Politische Priorisierung erschöpft sich nämlich nicht im Aufstellen von Wunschlisten. Bei ihr geht es nicht nur darum festzulegen, was neu hinzukommt. Es geht heute mehr denn je darum, sich jede einzelne Ausgabe genau anzuschauen und zu entscheiden, ob sie noch nötig und sinnvoll ist – oder eben nicht.
In der Vergangenheit war es – wohlgemerkt: für uns alle – viel zu leicht, solche Entscheidungen nicht zu treffen.
Und so haben wir durch die Corona-Pandemie womöglich die Chance, die gewünschte und bereits begonnene Aufgabenkritik mit größerem Elan und noch größerem Ernst fortzusetzen. Die CDU ist dazu bereit.
Globale Minderausgaben, die alle Häuser unterschiedslos betreffen, verleiten dazu, allen Projekten des Landes denselben Sparkurs aufzudrücken. Das mag schnell angewiesen und beschlossen sein, mit politischem Gestaltungswillen hat so ein Vorgehen jedoch nichts zu tun.
Lassen Sie uns in den kommenden Haushaltsberatungen in die Tiefen des Haushaltes eintauchen und nach Projekten, Programmen und Ausgabeposten suchen, von denen wir alle seit Jahren nichts mehr gehört haben, die aber bis heute Kosten produzieren.

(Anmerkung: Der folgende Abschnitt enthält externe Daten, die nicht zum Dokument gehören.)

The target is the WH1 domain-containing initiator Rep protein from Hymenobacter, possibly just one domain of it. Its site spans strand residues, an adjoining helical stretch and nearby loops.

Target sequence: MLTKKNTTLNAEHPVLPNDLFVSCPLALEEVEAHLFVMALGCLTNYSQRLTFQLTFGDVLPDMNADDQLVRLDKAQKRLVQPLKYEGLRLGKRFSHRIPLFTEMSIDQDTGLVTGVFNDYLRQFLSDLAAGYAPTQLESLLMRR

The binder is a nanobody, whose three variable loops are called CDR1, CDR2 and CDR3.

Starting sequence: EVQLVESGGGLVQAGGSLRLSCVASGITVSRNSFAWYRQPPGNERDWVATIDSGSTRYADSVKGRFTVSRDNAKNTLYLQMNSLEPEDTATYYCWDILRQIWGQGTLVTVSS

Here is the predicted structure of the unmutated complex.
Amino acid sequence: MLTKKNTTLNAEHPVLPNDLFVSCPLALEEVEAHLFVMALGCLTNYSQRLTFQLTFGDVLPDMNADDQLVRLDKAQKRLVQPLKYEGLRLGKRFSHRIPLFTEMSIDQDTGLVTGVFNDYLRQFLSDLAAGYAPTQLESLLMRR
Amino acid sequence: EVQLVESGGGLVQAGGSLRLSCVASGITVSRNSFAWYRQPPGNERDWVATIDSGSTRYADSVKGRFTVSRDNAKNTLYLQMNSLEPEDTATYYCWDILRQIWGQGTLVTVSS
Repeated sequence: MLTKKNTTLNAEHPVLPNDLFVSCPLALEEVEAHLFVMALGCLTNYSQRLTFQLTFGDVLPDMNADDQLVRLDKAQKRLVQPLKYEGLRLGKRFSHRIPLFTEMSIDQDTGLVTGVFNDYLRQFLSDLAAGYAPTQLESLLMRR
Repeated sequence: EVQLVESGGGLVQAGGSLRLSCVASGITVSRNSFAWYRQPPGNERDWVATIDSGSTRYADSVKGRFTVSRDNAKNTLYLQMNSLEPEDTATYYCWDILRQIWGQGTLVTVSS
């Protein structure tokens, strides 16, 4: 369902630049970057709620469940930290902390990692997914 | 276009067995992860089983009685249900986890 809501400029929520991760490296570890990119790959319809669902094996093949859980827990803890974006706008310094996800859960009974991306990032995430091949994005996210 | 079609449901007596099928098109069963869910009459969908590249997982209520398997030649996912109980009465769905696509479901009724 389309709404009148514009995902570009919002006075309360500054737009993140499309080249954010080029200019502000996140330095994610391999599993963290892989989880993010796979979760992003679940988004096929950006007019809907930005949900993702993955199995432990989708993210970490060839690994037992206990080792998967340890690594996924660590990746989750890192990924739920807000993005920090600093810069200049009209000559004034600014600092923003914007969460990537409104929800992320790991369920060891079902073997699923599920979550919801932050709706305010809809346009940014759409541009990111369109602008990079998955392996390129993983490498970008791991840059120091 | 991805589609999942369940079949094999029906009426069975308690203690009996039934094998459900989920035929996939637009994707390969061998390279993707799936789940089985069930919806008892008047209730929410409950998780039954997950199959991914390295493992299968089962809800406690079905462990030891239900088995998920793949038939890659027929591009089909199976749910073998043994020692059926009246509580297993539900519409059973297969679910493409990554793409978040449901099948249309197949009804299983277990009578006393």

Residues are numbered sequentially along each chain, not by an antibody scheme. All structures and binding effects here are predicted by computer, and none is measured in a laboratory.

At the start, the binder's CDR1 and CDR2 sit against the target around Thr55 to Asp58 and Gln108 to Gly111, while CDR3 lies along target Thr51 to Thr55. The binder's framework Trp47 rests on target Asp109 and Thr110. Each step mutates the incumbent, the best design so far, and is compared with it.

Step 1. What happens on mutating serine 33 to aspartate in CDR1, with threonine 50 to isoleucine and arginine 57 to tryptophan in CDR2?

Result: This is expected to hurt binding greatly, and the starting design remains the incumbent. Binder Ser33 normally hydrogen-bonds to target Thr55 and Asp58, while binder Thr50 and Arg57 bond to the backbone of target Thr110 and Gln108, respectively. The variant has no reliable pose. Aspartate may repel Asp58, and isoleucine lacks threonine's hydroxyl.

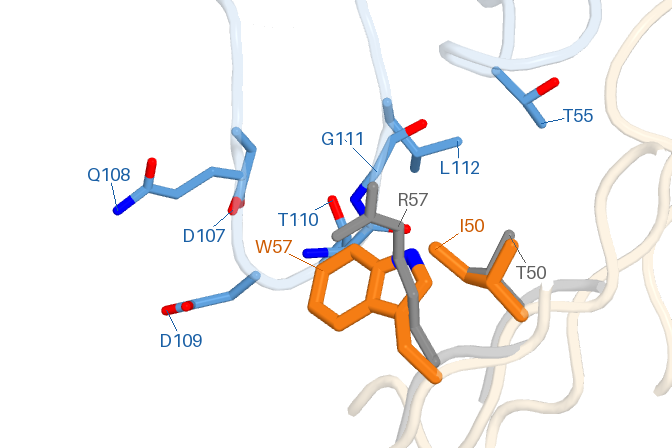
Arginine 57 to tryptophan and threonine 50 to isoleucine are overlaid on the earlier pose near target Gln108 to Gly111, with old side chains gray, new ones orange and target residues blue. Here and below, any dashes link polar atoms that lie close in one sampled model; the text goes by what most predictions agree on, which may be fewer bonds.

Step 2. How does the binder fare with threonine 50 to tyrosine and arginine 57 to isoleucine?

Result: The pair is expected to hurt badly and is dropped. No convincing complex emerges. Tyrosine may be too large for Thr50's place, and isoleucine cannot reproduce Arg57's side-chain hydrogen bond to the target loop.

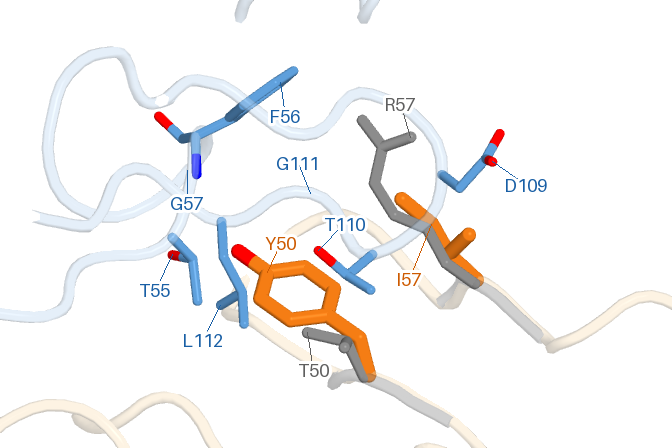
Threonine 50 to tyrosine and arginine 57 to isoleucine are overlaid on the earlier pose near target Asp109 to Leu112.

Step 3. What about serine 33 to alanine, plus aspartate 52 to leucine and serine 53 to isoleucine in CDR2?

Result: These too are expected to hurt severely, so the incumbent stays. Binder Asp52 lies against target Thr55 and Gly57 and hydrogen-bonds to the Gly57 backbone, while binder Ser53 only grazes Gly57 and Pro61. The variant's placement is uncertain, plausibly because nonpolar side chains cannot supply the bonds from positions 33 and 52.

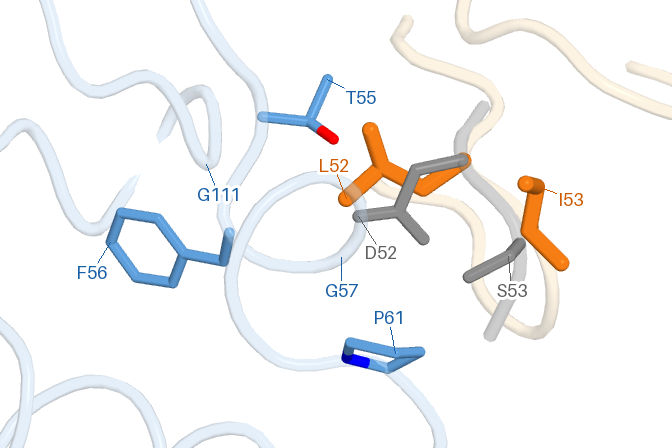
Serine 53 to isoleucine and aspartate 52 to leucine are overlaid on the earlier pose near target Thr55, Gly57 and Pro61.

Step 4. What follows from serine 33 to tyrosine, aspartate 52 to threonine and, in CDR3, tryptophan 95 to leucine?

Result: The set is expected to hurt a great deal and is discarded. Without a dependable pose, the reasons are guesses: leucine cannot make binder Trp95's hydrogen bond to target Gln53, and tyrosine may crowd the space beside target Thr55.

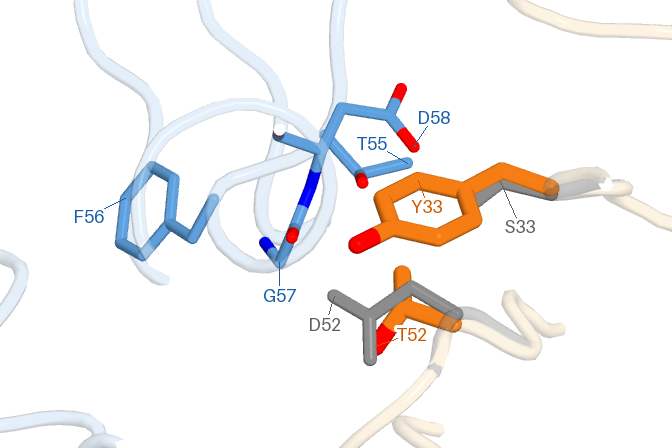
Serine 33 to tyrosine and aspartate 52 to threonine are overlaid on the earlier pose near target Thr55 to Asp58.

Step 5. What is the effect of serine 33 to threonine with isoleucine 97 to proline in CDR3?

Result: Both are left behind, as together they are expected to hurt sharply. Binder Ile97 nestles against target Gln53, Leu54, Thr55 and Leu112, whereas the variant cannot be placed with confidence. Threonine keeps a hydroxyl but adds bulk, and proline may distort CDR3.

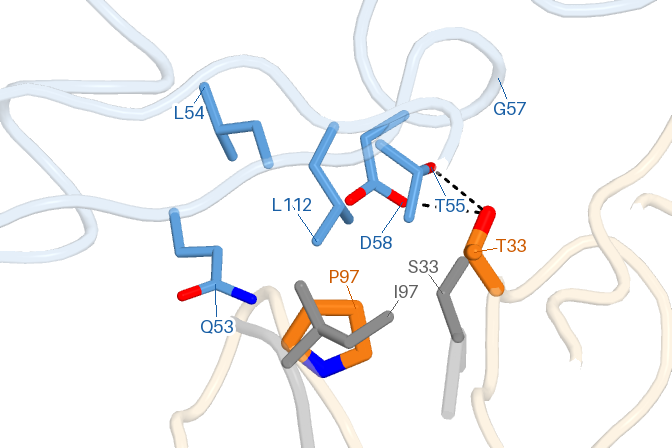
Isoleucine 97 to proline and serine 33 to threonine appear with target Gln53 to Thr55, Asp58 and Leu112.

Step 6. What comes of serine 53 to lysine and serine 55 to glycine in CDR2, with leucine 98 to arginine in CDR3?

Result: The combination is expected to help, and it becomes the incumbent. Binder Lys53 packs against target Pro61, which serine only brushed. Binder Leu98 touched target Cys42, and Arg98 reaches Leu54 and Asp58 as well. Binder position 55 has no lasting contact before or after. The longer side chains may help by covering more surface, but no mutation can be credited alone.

Lassen wir die guten Projekte weiterlaufen, hinter denen sich der Landtag erneut gerne versammelt. Lassen Sie uns auch verantwortungsvoll gemeinsam entscheiden, was nicht – oder nicht mehr – erforderlich ist.

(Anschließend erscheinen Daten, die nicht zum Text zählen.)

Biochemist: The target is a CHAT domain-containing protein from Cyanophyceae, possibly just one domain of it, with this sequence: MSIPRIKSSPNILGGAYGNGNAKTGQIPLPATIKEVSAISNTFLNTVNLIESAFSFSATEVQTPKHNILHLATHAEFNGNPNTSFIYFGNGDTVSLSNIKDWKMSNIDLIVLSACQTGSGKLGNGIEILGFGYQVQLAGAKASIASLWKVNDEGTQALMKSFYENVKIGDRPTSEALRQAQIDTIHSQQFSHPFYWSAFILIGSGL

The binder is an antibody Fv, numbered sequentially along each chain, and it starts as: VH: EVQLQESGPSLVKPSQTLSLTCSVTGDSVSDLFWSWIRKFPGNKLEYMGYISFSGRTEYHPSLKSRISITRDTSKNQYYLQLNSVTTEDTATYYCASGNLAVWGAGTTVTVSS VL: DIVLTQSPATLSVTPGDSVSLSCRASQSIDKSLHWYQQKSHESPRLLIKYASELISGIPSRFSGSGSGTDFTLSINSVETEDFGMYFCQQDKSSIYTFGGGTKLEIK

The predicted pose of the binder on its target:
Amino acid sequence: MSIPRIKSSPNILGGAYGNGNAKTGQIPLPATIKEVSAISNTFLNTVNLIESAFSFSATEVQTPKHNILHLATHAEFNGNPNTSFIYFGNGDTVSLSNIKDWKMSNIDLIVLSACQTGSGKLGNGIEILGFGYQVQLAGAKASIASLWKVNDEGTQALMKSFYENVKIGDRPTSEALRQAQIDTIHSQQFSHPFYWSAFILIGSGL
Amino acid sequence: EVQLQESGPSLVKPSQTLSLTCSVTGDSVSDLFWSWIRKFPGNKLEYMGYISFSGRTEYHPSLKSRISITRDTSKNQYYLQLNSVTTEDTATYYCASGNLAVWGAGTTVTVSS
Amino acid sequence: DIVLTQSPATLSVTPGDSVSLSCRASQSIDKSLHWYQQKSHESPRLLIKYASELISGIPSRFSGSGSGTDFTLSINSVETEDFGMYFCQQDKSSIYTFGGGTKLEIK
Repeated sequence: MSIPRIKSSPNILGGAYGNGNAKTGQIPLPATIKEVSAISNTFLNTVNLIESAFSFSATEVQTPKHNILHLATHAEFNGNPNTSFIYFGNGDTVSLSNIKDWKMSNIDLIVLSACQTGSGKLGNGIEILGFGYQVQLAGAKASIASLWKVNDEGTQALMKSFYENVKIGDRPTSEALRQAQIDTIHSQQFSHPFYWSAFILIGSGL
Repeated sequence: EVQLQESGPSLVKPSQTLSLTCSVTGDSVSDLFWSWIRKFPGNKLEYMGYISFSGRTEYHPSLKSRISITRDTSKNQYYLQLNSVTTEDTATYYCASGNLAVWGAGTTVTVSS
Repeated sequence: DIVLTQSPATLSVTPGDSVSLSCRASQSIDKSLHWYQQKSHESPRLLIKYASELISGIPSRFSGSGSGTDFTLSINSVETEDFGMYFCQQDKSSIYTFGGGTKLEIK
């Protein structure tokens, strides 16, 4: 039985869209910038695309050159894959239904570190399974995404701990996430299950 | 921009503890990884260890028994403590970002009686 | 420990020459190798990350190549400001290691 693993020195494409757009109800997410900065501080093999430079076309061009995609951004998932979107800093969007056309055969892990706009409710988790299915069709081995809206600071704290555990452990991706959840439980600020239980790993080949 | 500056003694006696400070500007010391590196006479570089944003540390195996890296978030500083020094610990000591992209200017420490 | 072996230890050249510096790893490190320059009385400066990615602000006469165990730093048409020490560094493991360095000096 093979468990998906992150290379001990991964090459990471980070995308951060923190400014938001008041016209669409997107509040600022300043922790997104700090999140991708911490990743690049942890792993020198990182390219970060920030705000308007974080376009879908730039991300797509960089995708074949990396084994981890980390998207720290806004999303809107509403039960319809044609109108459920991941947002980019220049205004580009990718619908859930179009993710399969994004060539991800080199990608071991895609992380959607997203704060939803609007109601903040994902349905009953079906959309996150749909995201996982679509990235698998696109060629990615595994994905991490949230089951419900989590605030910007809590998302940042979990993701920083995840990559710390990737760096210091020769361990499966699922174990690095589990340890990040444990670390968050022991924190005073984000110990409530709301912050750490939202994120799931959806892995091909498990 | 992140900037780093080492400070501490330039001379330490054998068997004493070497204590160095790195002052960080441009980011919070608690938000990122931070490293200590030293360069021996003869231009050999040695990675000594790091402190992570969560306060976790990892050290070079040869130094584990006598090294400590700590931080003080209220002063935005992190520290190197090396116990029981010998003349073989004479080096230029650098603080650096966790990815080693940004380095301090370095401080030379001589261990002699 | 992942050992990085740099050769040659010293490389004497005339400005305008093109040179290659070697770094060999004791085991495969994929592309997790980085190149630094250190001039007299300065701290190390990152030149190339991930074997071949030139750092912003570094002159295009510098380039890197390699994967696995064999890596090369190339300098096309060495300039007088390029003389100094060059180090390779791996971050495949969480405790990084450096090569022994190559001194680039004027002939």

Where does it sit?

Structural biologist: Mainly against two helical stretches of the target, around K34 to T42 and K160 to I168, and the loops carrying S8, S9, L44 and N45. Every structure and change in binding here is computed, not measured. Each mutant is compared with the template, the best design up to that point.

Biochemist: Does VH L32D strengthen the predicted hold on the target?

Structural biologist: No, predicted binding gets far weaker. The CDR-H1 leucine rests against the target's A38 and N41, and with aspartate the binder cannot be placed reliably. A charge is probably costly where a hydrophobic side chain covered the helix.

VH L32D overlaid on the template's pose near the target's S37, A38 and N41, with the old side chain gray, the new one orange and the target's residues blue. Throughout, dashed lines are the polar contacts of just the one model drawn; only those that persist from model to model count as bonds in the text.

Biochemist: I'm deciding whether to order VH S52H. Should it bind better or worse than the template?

Gemeinsam, meine Damen und Herren, sage ich insbesondere deshalb, weil auch der Opposition in dieser Frage eine besondere Verantwortung zu Teil wird.
Bisher beschränken Sie sich zu sehr darauf, auf Ihre Beteiligungsrechte zu pochen. Was Sie allerdings mit diesen Rechten anfangen wollen, hat sich uns noch nicht erschlossen. Substantielle Vorschläge zur richtigen Prioritätensetzung jedenfalls haben wir bisher nicht vernommen.
Die Vorschläge von CDU und SPD liegen auf dem Tisch und sind ausfinanziert. Wir sind gespannt, ob Sie im weiteren Verlauf der Haushaltsberatungen substanzielle Vorschläge vorlegen.